To President Bush, this is a crisis, worth nothing short of dramatic structural changes to a social insurance system that since 1940 has lifted the elderly and disabled from poverty.
http://www.washingtonpost.com/wp-dyn/articles/A41423-2005Jan1.html
Edmund Andrews counters, noting the phony math and budget busting:
(1) To show that President Bush can fulfill his campaign promise to cut the deficit in half by 2009, White House officials are preparing a budget that will assume a significant jump in revenues and omit the cost of major initiatives like overhauling Social Security.
To make Mr. Bush's goal easier to reach, administration officials have decided to measure their progress against a $521 billion deficit they predicted last February rather than last year's actual shortfall of $413 billion.
By starting with the outdated projection, Mr. Bush can say he has already reduced the shortfall by about $100 billion and claim victory if the deficit falls to just $260 billion.
But White House budget planners are not stopping there. Administration officials are also invoking optimistic assumptions about rising tax revenue while excluding costs for the wars in Iraq and Afghanistan as well as trillions of dollars in costs that lie just outside Mr.
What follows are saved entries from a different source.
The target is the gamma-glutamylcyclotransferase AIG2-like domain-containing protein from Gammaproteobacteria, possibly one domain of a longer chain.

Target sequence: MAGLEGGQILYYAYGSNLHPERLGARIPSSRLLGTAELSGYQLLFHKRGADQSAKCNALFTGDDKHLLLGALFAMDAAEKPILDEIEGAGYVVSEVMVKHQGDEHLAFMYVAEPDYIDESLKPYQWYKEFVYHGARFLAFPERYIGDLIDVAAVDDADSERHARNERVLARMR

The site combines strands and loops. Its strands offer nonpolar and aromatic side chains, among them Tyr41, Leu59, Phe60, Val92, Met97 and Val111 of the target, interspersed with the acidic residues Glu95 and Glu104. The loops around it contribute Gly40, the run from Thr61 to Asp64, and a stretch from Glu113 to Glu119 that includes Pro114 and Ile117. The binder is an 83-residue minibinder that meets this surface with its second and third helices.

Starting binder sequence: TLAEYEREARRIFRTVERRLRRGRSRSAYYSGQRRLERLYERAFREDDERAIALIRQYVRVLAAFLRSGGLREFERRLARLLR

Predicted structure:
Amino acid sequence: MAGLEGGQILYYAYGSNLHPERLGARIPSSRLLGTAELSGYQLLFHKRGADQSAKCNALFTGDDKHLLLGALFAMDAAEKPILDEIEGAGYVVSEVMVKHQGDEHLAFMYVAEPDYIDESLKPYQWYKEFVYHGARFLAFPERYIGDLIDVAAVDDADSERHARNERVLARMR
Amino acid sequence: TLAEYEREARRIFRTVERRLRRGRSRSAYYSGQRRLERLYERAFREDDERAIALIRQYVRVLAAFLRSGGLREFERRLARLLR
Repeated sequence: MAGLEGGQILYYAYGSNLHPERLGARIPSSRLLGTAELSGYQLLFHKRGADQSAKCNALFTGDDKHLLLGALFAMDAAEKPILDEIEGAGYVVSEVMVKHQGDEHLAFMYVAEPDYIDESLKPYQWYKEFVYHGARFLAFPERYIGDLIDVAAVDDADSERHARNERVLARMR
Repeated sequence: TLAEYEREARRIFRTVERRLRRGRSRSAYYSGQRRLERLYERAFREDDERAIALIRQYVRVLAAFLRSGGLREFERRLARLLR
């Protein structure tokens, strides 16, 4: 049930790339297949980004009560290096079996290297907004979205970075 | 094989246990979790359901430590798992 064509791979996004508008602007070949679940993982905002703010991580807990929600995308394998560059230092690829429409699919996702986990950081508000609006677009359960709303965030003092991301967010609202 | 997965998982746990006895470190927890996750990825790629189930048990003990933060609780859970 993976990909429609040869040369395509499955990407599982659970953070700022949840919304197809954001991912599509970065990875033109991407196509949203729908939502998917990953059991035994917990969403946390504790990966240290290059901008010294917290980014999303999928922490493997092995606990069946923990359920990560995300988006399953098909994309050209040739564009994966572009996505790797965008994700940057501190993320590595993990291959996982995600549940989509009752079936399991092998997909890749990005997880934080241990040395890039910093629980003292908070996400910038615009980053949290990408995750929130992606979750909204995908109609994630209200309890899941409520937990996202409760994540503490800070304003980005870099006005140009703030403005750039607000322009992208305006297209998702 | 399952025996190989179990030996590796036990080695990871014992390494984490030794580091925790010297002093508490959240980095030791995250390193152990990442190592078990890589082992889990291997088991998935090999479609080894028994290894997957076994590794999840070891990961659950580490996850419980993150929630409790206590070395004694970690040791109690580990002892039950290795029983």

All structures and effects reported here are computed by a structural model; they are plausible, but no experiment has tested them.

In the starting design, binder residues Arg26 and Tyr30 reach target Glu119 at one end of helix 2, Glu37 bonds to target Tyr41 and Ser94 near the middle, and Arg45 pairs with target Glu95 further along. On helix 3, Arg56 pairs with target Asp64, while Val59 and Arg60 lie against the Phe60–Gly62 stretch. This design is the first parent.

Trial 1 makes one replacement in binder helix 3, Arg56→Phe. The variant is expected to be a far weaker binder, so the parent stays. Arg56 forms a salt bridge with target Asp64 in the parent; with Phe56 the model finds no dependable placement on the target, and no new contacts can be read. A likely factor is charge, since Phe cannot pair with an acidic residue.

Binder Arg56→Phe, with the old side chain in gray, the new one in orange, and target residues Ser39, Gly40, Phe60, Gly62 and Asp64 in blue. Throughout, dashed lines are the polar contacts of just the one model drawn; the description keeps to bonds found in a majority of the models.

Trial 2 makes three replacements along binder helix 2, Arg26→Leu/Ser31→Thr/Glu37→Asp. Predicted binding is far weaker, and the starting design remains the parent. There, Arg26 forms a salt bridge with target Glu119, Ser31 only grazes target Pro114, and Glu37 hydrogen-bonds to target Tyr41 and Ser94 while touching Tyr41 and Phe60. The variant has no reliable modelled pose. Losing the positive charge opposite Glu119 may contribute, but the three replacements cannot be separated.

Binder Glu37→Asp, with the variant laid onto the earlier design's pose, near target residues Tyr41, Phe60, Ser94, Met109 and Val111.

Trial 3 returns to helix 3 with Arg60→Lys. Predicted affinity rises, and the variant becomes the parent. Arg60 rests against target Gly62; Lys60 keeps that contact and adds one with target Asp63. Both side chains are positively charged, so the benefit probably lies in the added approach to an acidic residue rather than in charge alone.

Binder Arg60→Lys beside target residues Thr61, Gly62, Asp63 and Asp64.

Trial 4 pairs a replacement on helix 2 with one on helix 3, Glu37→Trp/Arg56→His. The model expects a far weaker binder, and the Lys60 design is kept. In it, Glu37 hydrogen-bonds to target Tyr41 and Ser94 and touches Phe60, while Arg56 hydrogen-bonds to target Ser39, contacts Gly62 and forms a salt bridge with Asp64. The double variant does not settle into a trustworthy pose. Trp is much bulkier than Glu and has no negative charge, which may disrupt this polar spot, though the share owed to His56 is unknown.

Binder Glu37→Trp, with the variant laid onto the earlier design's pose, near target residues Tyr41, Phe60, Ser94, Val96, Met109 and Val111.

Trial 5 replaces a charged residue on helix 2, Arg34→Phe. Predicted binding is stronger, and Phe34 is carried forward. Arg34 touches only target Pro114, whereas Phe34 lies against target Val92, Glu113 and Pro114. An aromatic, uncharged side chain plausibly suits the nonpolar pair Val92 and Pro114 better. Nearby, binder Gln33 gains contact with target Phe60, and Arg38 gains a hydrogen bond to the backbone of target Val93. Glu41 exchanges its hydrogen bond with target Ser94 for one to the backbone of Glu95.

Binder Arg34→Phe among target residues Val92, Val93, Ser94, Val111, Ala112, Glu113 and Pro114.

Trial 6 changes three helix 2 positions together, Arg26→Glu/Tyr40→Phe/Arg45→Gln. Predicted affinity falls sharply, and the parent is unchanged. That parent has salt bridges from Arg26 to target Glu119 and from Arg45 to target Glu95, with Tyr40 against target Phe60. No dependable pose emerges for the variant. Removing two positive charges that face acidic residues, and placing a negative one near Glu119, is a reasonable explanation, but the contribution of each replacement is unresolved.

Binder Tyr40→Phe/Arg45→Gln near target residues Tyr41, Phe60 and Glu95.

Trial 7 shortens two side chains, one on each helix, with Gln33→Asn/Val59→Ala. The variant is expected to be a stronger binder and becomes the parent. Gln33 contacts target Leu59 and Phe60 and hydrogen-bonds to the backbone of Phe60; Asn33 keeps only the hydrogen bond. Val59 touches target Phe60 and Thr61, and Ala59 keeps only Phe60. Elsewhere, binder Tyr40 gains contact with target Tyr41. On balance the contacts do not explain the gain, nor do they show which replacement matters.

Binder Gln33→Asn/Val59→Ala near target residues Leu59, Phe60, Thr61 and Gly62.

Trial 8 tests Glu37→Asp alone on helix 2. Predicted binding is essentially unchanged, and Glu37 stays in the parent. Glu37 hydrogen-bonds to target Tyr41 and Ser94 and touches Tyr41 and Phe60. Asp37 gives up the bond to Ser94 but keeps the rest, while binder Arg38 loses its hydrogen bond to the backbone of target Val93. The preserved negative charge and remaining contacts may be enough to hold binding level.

Bush's five-year budget window. http://www.nytimes.com/2005/01/02/politics/02fiscal.html?pagewanted=print&position=
(2) Arguably, his agenda for revamping the income tax is also an effort to think ahead. Though he has yet to announce a specific plan, White House officials have made it clear their goal is a shift toward a system that essentially taxes consumption - the money people spend - and not the money they save or invest.
In principle, a consumption tax could be forward-looking. Administration officials argue that lower taxes on saving and investment would prompt Americans to increase savings from today's abysmally low level - barely above zero - and would provide more capital to finance growth.
But on closer inspection, much of the agenda follows a familiar path: borrowing today and leaving the bills for future generations to pay.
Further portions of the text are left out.